*** Opening Material supplied ***

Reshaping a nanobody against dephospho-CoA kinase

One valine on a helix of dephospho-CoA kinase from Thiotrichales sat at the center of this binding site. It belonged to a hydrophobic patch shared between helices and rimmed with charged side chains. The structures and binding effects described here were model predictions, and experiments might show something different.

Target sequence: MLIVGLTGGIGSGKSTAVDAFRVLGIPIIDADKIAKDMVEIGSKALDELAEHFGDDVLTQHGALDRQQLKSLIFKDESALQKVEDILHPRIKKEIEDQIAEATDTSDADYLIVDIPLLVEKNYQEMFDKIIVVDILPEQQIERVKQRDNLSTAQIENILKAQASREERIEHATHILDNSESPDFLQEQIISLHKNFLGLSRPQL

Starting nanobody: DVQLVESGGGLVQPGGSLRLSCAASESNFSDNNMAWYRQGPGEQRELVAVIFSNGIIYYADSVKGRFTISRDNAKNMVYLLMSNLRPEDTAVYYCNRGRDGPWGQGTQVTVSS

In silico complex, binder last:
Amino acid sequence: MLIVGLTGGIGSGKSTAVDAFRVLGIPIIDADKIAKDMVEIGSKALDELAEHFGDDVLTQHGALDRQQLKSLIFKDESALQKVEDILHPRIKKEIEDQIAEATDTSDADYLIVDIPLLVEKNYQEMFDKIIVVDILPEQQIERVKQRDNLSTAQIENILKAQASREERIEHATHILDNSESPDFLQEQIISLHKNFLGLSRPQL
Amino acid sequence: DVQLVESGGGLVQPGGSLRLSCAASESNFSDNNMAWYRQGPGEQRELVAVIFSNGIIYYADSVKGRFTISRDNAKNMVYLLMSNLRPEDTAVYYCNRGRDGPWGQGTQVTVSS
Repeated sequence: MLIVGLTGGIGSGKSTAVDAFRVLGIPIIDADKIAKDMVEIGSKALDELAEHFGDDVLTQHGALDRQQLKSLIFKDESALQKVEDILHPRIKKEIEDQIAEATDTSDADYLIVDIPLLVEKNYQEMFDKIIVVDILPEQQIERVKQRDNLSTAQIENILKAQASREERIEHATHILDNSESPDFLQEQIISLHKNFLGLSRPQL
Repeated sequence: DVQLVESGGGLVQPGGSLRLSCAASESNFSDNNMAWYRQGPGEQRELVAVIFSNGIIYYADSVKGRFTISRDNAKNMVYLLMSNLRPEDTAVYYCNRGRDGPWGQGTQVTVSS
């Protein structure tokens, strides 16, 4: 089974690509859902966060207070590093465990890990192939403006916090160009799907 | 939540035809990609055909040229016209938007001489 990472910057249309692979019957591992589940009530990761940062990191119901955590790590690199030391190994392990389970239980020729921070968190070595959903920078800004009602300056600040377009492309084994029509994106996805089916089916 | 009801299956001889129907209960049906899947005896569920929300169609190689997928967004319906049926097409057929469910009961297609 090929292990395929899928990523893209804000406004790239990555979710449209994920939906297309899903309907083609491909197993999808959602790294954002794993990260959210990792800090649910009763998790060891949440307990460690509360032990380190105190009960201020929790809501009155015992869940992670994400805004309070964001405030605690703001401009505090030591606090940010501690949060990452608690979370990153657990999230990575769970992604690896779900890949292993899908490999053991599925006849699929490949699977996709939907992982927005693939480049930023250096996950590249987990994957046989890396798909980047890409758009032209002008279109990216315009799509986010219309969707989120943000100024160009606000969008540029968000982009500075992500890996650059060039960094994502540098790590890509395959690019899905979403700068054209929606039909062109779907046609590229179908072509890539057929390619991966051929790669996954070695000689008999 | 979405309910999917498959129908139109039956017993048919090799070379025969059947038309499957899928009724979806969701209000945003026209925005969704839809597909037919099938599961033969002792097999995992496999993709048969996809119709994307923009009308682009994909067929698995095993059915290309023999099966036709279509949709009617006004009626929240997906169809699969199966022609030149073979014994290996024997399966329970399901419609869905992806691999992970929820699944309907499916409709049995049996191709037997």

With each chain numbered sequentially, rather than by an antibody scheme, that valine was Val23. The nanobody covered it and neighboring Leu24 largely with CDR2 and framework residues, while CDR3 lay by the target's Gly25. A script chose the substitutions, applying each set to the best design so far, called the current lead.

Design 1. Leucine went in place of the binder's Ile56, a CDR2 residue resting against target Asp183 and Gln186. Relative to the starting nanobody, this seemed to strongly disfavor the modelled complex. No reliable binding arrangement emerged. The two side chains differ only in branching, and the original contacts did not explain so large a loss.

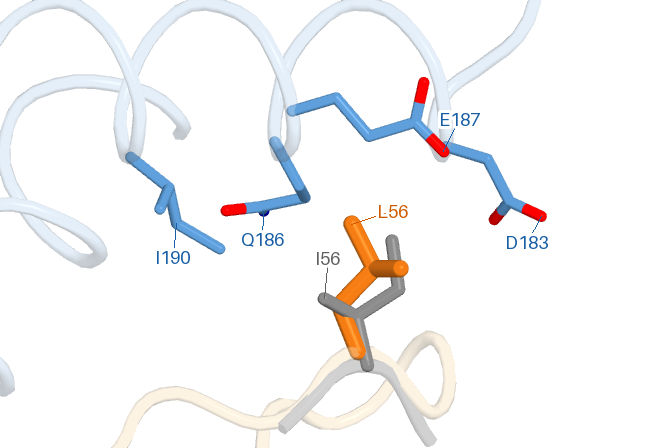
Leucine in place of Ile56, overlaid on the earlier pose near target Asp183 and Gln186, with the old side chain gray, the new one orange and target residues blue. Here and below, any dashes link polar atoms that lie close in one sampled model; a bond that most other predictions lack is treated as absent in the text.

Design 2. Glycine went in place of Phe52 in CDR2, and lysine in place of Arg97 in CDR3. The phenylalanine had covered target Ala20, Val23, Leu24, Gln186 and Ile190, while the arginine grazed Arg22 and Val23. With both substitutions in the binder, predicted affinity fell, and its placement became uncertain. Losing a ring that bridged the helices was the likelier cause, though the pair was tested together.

*** Closing Material supplied ***
*** Opening Material supplied ***

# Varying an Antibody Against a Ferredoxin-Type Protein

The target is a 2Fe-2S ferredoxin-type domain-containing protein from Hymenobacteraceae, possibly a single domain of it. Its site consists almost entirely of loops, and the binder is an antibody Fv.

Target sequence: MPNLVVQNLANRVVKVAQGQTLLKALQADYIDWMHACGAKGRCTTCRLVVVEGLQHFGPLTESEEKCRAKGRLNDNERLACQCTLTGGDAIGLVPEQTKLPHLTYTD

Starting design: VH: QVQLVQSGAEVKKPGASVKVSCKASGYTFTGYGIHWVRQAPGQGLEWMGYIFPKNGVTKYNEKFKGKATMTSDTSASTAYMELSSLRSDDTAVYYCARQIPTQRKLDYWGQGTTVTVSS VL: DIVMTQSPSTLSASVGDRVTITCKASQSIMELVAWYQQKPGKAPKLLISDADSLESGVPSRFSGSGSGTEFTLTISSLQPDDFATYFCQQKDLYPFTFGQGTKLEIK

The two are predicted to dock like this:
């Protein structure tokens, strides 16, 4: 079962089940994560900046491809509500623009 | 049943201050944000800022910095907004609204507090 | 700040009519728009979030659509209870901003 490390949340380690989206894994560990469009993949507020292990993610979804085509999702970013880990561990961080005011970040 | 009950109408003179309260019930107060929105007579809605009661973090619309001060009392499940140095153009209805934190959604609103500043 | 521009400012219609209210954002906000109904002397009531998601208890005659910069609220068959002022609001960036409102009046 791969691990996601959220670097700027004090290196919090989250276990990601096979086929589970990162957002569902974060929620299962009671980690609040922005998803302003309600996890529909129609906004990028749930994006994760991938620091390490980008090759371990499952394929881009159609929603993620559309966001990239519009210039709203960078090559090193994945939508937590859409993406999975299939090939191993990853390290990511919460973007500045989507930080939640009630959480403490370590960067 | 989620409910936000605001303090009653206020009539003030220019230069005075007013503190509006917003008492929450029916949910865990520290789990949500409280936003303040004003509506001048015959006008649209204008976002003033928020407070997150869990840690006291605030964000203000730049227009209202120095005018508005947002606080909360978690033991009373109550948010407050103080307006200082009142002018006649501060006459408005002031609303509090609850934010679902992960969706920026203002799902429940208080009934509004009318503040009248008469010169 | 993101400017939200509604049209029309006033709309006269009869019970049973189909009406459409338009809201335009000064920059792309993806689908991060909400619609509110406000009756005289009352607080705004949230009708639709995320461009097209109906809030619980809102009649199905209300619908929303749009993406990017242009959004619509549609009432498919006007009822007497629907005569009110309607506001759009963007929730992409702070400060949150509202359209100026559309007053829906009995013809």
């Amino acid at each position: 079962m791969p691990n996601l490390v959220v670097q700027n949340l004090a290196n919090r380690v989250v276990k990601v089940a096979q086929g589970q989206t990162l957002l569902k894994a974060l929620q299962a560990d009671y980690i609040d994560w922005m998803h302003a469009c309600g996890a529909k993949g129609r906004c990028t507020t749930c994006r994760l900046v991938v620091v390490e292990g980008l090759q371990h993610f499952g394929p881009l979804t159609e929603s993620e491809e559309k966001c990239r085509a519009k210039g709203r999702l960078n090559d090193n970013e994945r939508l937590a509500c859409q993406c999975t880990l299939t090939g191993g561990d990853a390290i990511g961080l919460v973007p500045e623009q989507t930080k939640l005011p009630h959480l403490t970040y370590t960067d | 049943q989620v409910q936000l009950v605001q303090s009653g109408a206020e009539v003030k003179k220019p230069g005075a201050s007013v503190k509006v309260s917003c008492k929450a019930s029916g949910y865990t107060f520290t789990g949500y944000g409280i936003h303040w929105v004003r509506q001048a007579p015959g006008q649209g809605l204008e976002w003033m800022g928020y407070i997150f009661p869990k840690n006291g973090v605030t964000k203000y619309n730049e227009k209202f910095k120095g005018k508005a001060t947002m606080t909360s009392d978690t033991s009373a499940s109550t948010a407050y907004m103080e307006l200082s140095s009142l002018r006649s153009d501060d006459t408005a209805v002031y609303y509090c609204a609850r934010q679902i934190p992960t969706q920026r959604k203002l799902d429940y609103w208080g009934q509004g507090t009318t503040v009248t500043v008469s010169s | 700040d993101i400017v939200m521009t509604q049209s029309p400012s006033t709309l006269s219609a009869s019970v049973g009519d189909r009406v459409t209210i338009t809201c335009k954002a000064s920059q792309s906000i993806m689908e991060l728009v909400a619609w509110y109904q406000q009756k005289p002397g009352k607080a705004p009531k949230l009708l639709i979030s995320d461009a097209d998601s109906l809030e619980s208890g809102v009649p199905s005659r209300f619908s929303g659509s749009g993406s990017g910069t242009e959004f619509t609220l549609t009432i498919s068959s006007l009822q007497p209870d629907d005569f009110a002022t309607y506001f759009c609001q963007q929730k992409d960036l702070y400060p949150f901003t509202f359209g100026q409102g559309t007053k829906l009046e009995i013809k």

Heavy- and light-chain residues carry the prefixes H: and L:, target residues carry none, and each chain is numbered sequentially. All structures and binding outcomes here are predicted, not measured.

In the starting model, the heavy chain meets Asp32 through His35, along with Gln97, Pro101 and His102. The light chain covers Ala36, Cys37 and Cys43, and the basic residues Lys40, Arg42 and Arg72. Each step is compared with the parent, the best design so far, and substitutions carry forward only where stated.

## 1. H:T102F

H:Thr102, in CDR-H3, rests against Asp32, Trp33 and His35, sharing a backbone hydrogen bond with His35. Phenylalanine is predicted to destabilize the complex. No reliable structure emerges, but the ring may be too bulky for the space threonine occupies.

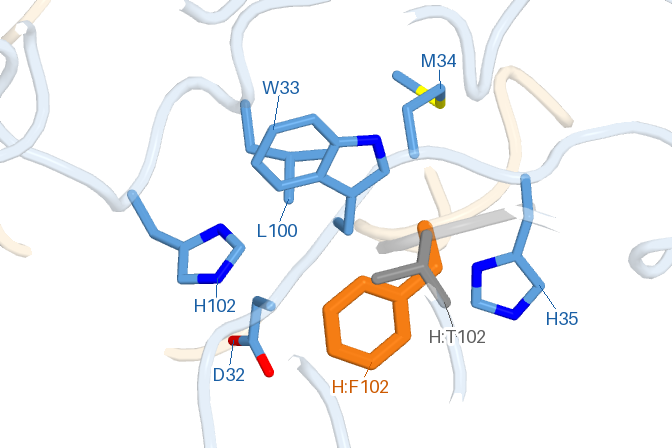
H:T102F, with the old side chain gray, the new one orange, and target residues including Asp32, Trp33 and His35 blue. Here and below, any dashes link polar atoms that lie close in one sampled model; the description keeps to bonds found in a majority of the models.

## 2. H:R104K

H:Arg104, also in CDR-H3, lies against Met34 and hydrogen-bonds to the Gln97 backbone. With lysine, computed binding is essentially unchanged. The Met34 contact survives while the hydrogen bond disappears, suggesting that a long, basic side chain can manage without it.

*** Closing Material supplied ***
*** Opening Material supplied ***

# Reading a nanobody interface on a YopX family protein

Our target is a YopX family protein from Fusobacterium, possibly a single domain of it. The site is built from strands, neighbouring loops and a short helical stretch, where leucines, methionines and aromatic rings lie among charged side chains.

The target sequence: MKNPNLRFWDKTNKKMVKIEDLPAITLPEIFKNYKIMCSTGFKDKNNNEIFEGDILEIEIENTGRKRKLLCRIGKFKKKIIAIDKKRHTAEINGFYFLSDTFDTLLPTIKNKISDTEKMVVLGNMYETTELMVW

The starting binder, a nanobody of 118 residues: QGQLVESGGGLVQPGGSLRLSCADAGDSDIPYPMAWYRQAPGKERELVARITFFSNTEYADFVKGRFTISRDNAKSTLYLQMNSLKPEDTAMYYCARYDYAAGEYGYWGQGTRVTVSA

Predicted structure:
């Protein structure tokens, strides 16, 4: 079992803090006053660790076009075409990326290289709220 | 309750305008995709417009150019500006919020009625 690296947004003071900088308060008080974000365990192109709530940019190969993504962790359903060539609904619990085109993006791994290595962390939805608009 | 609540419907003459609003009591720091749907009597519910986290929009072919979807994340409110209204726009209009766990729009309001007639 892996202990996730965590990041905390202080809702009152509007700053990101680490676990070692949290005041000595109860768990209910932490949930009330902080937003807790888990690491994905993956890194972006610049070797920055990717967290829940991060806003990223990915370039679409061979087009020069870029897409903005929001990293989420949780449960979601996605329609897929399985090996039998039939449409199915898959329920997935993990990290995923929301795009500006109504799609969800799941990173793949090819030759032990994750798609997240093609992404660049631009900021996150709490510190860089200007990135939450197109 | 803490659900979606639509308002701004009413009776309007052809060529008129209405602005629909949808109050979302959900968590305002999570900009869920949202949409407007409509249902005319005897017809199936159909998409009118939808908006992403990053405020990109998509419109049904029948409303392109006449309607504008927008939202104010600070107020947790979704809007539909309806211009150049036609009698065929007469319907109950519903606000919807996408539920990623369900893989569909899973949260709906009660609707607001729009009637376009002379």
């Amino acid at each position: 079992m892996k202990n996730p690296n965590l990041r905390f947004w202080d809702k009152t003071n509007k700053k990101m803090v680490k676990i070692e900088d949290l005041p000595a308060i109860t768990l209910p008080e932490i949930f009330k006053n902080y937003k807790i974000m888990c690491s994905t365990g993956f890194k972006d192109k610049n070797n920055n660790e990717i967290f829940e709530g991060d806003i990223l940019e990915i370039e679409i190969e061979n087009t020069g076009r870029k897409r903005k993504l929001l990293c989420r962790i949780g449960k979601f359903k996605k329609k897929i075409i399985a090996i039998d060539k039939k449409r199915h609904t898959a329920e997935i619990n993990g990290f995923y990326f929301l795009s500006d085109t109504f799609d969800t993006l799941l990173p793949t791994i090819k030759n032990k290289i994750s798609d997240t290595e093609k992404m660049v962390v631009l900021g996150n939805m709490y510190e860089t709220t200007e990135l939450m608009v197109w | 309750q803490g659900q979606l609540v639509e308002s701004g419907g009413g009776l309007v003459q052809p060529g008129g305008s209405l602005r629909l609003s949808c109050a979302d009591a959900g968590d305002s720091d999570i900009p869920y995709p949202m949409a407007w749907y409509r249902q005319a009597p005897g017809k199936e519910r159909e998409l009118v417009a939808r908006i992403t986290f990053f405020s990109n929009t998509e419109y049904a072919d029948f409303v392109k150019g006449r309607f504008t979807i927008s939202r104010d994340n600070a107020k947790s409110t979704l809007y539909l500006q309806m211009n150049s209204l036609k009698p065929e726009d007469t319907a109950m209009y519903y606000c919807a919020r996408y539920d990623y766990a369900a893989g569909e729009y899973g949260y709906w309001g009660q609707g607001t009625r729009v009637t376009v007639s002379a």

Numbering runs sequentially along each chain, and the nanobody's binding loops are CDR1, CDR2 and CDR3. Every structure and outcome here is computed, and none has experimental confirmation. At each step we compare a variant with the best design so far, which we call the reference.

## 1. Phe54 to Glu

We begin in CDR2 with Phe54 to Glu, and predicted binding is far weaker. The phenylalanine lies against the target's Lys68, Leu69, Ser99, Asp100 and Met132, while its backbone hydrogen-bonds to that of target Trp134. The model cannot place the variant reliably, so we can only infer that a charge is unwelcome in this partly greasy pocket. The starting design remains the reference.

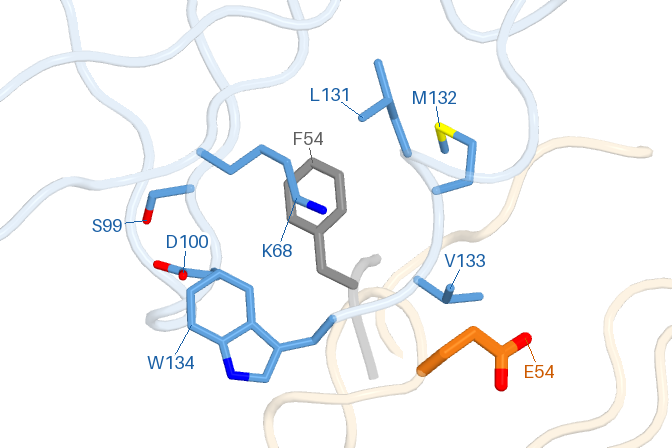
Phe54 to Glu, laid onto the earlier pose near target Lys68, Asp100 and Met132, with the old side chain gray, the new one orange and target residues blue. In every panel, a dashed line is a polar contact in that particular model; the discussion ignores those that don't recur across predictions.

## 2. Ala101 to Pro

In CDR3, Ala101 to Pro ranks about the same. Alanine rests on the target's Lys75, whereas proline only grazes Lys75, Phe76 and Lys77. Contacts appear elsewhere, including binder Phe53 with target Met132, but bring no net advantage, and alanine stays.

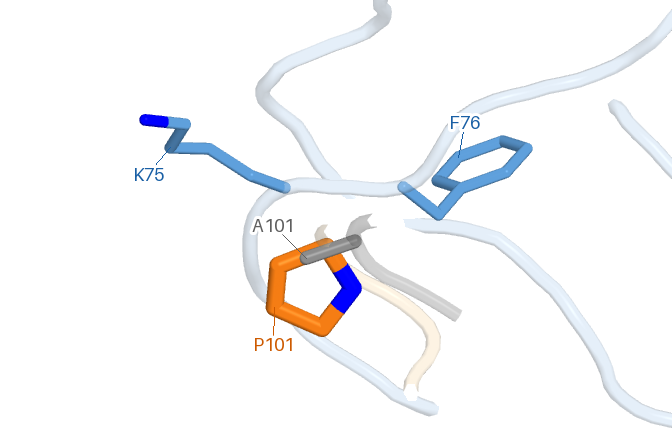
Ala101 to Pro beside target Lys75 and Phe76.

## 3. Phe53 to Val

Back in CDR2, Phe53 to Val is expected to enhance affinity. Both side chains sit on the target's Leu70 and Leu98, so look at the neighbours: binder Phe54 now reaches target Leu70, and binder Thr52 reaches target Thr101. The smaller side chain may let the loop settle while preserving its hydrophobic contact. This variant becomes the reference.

*** Closing Material supplied ***

_Task details_. Extract from the data every line where "pose" shows up.

_Answer section_.
Leucine in place of Ile56, overlaid on the earlier pose near target Asp183 and Gln186, with the old side chain gray, the new one orange and target residues blue. Here and below, any dashes link polar atoms that lie close in one sampled model; a bond that most other predictions lack is treated as absent in the text.
Phe54 to Glu, laid onto the earlier pose near target Lys68, Asp100 and Met132, with the old side chain gray, the new one orange and target residues blue. In every panel, a dashed line is a polar contact in that particular model; the discussion ignores those that don't recur across predictions.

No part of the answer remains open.